## ABOUT THIS EXERCISE
List each line of the data that holds the string "complex".

(Saved entries)
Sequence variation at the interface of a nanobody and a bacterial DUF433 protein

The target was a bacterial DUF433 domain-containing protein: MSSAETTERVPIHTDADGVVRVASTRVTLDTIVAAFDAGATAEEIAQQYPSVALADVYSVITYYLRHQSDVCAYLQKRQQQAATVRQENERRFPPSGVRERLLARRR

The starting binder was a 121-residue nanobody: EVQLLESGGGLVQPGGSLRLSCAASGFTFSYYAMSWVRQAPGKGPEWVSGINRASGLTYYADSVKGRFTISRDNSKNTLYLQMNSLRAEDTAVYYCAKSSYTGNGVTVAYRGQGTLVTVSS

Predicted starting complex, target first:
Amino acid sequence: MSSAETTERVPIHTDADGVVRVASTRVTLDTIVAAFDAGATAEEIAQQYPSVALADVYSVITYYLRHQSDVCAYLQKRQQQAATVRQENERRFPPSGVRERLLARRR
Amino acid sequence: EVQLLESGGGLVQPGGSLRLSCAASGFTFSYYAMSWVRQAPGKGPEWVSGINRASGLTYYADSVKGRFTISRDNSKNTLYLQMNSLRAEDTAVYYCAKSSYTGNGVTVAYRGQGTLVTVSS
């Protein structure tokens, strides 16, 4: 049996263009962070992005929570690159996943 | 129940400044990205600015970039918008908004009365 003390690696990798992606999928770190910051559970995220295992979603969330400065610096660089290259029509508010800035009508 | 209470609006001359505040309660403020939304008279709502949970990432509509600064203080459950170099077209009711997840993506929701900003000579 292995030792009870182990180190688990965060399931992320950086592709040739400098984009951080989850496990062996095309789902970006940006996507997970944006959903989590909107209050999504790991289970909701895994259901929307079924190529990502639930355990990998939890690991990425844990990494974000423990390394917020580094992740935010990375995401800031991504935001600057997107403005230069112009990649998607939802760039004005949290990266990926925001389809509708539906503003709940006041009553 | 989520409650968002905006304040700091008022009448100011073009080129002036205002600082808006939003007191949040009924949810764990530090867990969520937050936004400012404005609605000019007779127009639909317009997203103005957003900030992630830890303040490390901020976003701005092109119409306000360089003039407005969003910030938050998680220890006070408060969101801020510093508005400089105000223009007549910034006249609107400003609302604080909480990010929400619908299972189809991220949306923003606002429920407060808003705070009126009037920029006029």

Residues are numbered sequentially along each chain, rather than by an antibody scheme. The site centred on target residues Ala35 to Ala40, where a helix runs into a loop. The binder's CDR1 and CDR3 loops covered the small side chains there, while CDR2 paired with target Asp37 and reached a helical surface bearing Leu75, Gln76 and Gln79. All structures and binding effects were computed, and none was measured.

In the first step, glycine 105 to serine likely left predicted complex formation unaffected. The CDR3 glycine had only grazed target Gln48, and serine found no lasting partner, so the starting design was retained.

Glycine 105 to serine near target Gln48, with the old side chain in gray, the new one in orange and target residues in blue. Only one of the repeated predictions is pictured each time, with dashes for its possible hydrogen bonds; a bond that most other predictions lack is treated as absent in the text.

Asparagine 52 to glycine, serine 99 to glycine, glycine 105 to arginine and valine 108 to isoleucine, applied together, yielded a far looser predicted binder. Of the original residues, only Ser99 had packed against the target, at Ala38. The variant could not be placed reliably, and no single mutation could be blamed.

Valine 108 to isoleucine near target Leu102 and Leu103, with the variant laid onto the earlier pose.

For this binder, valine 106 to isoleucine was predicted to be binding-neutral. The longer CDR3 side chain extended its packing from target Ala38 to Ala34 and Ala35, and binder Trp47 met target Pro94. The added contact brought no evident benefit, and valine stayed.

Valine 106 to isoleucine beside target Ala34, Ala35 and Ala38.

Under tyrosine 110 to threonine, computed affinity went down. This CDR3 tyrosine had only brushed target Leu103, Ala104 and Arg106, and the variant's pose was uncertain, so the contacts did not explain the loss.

---

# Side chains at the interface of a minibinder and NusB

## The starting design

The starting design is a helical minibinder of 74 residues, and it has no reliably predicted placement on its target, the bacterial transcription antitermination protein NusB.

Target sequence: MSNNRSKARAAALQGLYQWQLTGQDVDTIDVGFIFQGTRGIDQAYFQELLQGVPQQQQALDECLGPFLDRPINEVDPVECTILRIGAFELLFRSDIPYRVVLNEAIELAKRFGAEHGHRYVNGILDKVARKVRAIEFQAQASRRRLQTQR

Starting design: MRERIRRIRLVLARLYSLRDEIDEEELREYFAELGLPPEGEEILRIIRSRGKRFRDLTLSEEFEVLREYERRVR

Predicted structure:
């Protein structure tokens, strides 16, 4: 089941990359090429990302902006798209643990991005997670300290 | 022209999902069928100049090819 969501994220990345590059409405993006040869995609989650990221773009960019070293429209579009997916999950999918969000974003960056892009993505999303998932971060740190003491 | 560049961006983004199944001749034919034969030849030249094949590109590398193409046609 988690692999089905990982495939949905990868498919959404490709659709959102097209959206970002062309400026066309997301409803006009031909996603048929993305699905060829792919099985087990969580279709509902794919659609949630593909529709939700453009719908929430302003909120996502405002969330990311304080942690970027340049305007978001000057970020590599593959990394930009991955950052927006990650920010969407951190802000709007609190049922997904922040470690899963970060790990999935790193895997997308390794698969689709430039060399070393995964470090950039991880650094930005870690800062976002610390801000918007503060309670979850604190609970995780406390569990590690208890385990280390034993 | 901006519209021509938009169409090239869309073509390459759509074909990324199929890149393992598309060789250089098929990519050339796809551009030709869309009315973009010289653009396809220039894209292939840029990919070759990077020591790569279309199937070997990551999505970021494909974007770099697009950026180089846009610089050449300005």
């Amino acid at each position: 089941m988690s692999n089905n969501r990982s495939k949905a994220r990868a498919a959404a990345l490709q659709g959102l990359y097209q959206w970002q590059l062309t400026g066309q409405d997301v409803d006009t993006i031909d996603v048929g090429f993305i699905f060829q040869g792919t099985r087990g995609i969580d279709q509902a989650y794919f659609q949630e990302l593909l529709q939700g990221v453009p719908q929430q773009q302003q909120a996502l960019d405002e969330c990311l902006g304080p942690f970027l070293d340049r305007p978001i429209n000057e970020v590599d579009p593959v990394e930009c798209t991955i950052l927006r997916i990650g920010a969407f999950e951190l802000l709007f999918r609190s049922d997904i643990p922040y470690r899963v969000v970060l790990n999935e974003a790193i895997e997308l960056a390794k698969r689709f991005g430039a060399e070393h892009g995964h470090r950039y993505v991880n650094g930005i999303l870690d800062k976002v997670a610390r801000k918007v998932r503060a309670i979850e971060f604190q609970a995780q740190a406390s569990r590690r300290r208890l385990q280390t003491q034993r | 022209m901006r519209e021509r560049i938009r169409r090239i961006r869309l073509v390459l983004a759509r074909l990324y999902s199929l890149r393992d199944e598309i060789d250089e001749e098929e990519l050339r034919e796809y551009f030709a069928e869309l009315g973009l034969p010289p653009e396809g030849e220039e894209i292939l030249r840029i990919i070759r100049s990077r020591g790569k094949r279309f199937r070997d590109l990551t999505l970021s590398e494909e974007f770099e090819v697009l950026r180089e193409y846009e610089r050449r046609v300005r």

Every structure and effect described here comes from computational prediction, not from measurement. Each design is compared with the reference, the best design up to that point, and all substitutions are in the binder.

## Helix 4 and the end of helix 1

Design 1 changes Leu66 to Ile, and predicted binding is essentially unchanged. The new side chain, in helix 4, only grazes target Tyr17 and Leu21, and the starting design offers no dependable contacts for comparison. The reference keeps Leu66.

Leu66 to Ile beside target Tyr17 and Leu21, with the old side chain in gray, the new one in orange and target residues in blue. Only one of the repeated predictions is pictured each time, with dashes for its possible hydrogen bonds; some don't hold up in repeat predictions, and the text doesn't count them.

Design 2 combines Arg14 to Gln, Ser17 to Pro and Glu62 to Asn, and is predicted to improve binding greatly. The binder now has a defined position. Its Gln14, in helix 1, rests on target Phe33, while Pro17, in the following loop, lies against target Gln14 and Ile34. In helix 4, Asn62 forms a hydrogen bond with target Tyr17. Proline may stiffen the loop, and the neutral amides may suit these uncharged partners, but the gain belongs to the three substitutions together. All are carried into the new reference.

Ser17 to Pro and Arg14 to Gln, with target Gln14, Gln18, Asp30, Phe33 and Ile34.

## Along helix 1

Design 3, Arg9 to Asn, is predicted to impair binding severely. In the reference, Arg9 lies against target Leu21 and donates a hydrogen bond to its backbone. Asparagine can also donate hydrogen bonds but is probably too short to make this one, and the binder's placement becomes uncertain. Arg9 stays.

## WORKED SOLUTION
Predicted starting complex, target first:
In the first step, glycine 105 to serine likely left predicted complex formation unaffected. The CDR3 glycine had only grazed target Gln48, and serine found no lasting partner, so the starting design was retained.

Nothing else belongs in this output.